O americano David Fincher, que tem no currículo filmes como "Se7en" (1995) e "Clube da Luta" (1999), foi a escolha certa para fazer a versão em inglês da obra de Larsson. Como técnico, Fincher sempre foi extremamente competente; como artista, ele tem um gosto pelo bizarro e pelo lado obscuro do ser humano, qualidades que certamente serviram para contar esta história que trata de intrigas políticas, violência sexual e ecos do nazismo.

Mikael Blonkvist (Daniel Craig) é um jornalista da revista Millenium, especializada em coberturas políticas; uma reportagem contra um figurão o levou à condenação por calúnia e ele se encontra em dificuldades financeiras e com a credibilidade abalada. É então que ele é convidado por um rico industrial do norte da Suécia, Henrik Vanger (Christopher Plummer), a investigar um mistério do passado: a sobrinha preferida de Henrik, Harriet, havia desaparecido 40 anos antes durante uma reunião de família.
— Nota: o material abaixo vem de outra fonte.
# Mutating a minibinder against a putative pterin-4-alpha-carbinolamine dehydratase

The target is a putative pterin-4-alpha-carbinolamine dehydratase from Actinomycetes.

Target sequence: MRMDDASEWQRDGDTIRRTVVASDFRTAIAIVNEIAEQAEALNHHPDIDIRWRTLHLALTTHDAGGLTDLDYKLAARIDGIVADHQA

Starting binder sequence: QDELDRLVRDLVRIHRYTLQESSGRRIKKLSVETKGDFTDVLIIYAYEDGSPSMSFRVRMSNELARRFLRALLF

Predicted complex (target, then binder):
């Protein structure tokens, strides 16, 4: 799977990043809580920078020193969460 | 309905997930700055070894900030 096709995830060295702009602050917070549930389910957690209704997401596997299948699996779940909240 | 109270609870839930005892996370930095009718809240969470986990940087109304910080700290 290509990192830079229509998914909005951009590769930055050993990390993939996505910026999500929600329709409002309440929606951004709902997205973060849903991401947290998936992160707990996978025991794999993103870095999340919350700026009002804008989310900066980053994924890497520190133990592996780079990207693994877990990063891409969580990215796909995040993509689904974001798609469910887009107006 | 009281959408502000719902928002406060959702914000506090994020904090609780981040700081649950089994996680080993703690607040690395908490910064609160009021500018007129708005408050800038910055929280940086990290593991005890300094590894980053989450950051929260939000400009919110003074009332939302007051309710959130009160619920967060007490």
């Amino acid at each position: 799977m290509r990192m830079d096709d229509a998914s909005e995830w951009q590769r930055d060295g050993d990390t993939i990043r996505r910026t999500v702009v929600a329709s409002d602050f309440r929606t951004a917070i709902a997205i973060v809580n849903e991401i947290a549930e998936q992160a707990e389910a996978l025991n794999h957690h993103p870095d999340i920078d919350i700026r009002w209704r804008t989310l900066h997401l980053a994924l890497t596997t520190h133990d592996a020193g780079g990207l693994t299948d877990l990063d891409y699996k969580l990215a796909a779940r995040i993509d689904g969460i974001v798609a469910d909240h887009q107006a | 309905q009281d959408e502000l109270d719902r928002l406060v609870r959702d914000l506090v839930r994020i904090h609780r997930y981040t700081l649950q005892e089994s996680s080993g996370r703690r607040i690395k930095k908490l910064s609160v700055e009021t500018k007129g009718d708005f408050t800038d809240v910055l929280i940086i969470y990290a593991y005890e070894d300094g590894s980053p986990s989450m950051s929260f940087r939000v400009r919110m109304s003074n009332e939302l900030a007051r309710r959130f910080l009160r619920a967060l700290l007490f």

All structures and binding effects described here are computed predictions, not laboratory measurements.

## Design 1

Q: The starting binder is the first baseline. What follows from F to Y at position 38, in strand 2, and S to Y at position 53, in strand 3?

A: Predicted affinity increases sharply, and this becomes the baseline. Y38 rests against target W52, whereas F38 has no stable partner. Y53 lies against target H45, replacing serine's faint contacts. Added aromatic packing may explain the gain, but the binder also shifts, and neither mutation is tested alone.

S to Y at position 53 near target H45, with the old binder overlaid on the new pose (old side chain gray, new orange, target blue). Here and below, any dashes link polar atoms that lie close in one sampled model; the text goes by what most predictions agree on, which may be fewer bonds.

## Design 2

Tudo indica que ela foi morta, mas nenhum corpo foi encontrado. Mikael, provavel alter-ego do escritor Stieg Larsson, mergulha em uma investigação que envolve a família Vanger, formada por irmãos que não se comunicam. Vários deles, na II Guerra Mundial, foram simpatizantes do nazismo.
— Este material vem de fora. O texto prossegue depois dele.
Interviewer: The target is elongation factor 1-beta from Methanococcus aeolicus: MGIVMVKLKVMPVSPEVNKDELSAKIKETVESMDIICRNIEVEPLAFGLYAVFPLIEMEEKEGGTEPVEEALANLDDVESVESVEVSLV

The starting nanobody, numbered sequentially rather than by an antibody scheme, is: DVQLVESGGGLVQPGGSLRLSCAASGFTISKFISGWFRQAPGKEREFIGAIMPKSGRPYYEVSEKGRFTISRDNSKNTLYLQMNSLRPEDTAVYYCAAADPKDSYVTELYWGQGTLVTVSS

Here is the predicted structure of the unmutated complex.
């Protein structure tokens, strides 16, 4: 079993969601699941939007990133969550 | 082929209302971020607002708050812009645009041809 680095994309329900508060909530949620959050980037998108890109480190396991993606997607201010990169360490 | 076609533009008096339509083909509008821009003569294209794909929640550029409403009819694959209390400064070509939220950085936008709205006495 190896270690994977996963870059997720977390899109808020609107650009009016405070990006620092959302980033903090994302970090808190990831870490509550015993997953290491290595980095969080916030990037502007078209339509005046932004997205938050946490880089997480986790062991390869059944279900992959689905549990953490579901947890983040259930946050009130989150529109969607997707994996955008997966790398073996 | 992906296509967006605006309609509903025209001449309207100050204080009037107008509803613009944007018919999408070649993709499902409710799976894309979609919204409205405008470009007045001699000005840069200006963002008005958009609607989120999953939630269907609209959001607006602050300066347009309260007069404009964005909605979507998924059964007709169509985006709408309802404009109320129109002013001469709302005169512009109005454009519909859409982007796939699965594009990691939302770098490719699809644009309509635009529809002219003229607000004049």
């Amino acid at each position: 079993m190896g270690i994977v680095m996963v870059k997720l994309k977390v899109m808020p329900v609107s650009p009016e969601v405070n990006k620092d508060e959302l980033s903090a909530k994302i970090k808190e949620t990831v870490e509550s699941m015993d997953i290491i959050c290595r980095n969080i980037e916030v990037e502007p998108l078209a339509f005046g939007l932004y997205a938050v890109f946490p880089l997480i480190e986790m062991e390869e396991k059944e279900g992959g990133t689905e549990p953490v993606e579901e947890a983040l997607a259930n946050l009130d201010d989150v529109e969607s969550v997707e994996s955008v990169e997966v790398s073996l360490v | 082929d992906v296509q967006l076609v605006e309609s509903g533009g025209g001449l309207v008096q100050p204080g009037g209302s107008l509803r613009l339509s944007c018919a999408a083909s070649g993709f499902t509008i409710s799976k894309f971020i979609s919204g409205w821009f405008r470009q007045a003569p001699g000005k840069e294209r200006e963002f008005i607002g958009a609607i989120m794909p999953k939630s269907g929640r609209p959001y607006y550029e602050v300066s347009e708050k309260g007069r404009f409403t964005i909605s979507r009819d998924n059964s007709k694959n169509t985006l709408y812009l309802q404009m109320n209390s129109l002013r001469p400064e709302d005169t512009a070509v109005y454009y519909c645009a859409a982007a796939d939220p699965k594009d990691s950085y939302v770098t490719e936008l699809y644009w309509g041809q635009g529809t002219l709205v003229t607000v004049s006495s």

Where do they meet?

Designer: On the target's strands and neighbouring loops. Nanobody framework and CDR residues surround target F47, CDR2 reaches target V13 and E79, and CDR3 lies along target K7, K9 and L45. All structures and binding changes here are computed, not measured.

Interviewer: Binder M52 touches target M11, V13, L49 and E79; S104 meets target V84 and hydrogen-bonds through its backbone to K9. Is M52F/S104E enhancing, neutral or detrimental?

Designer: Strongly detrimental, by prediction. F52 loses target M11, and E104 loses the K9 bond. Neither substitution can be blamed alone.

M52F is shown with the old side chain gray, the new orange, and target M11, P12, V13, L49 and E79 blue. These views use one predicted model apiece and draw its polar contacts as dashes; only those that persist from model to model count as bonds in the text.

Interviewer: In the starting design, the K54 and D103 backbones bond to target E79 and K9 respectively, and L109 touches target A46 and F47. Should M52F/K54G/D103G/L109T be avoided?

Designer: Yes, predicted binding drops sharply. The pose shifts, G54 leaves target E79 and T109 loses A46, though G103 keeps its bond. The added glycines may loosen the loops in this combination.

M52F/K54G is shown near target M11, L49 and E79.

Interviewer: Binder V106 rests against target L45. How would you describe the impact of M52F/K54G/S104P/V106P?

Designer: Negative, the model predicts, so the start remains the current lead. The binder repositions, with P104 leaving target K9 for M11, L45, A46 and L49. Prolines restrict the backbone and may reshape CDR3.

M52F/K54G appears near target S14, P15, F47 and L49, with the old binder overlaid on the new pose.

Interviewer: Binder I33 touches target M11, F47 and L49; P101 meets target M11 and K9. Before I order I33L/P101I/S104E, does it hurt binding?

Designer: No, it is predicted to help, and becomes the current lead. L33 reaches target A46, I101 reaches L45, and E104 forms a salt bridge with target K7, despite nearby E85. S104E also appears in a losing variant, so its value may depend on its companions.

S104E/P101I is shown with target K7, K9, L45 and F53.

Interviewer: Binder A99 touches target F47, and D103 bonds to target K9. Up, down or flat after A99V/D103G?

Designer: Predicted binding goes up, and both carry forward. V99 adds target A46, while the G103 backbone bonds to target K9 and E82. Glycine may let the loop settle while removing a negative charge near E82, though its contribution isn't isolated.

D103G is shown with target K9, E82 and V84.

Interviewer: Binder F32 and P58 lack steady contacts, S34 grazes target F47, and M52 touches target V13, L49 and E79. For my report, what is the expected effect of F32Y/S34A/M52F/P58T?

Paralelamente, o roteiro acompanha a vida de uma hacker e investigadora particular chamada Lisbeth (Rooney Mara, excepcional). Ela fora responsável por investigar os antecedentes de Mikael para a família Vanger. Apesar de muito inteligente, Lisbeth é considerada antissocial pelo governo, que a mantém sob a tutela de várias famílias substitutas desde os 12 anos. O roteiro da versão americana foi escrito por Steve Zaillian, roteirista de filmes como "A Lista de Schindler" (1993) e "O Gângster" (2007), além de "O Homem que Mudou o Jogo", ainda inédito no Brasil, pelo qual foi indicado ao Oscar. Mesmo baseado em uma obra literária, o roteiro de Zaillian, aliado à direção de Fincher, é extremamente visual e detalhado. As duas tramas se juntam quando Lisbeth é recrutada por Mikael para ser sua assistente e os dois começam a desenterrar o passado, descobrindo uma série de crimes.
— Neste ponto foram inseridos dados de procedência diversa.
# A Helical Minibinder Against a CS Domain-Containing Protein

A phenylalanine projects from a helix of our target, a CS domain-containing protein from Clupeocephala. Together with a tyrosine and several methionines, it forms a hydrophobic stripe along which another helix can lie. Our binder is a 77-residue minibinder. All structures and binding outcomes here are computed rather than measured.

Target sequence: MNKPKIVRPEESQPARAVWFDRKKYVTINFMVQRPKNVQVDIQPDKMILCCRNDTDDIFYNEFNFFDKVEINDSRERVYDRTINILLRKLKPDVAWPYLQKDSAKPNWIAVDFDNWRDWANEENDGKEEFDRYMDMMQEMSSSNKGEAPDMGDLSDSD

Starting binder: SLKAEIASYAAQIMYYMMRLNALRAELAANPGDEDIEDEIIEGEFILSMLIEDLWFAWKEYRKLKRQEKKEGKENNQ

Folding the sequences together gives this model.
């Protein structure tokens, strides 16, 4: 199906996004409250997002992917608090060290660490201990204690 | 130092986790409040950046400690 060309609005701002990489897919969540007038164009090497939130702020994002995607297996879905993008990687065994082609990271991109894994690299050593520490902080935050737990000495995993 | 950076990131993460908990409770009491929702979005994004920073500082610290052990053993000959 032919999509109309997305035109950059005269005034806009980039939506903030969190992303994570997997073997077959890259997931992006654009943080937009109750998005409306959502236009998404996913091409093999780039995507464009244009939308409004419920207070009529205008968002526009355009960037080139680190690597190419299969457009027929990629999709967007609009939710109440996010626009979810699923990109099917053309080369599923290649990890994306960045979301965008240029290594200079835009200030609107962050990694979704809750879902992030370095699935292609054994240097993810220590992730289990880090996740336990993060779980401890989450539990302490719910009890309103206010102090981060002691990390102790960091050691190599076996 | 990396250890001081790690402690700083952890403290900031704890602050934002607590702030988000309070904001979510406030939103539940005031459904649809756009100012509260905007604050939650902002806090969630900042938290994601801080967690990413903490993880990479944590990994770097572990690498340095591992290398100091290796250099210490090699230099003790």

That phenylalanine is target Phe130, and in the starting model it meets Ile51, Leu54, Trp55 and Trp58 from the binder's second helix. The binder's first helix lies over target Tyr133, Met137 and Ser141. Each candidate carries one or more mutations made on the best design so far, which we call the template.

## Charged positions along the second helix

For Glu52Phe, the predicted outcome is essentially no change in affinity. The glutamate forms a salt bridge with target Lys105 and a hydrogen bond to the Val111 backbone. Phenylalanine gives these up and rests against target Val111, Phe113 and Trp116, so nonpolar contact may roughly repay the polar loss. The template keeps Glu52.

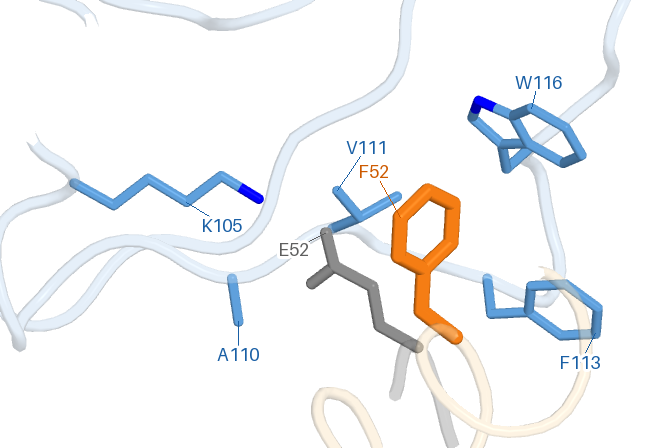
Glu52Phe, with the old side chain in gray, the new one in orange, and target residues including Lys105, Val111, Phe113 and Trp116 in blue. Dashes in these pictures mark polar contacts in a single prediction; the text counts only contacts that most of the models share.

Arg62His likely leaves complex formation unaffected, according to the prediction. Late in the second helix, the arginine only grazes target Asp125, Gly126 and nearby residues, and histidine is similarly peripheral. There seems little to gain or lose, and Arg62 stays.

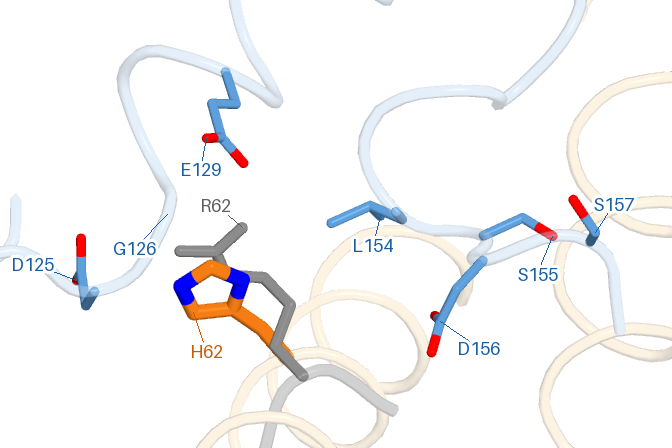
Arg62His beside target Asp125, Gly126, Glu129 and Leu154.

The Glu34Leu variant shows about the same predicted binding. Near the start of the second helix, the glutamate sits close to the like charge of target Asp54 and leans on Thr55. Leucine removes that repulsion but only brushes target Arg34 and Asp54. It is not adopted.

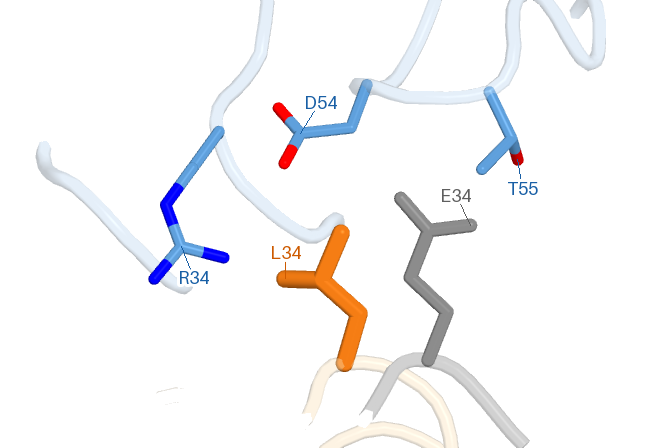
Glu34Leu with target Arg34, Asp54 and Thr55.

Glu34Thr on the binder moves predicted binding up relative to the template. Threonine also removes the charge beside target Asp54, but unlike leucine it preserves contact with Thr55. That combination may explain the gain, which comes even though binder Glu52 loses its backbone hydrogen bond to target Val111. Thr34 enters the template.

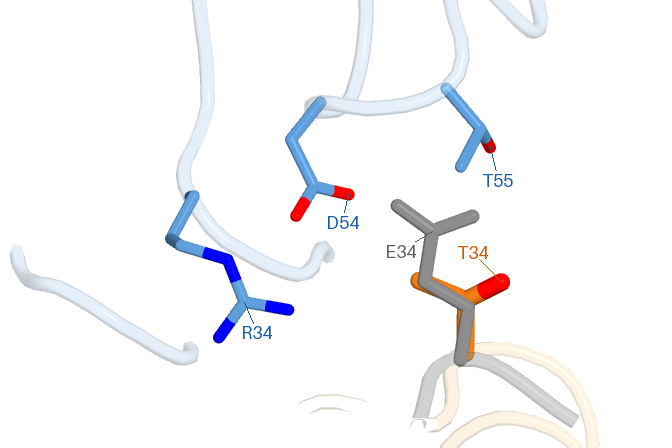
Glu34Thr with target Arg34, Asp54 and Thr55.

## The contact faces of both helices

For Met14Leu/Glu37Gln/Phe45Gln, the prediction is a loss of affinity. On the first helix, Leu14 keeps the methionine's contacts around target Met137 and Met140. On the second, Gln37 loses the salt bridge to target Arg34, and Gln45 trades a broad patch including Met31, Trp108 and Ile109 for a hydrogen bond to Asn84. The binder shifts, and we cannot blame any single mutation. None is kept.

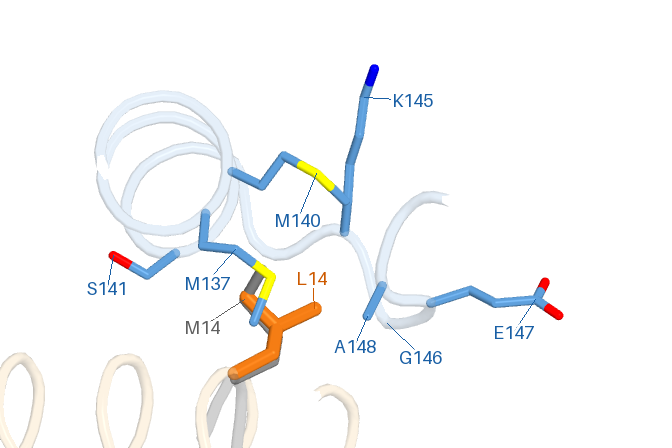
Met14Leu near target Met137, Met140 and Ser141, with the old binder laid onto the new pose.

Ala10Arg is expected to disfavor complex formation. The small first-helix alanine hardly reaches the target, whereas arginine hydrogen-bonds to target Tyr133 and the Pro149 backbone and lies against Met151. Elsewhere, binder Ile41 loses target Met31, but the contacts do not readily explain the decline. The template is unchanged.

Fincher conduz o filme com muita competência, sem ter medo de mergulhar em cenas pesadas quando necessário (como na cena em que Lisbeth é abusada por um assistente social). A fotografia é de Jeff Cronenweth, com quem Fincher já trabalhou em "A Rede Social" (2010) e "Clube da Luta". Cronenweth leva a tecnologia das câmeras digitais RED ao limite, criando suspense com várias cenas escuras. A trilha de Trent Reznor e Atticus Ross, lamentavelmente, foi esquecida nas indicações ao Oscar, e também auxiliam no clima do filme. Daniel Craig, atual James Bond, está muito bem, mas Rooney Mara rouba todas as cenas. Ela foi indicada ao Oscar de Melhor Atriz e, coberta de piercings e tatuagens, não lembra em nada seu pequeno papel em "A Rede Social", em que interpretava a namorada de Mark Zuckerberg. Ótimo filme.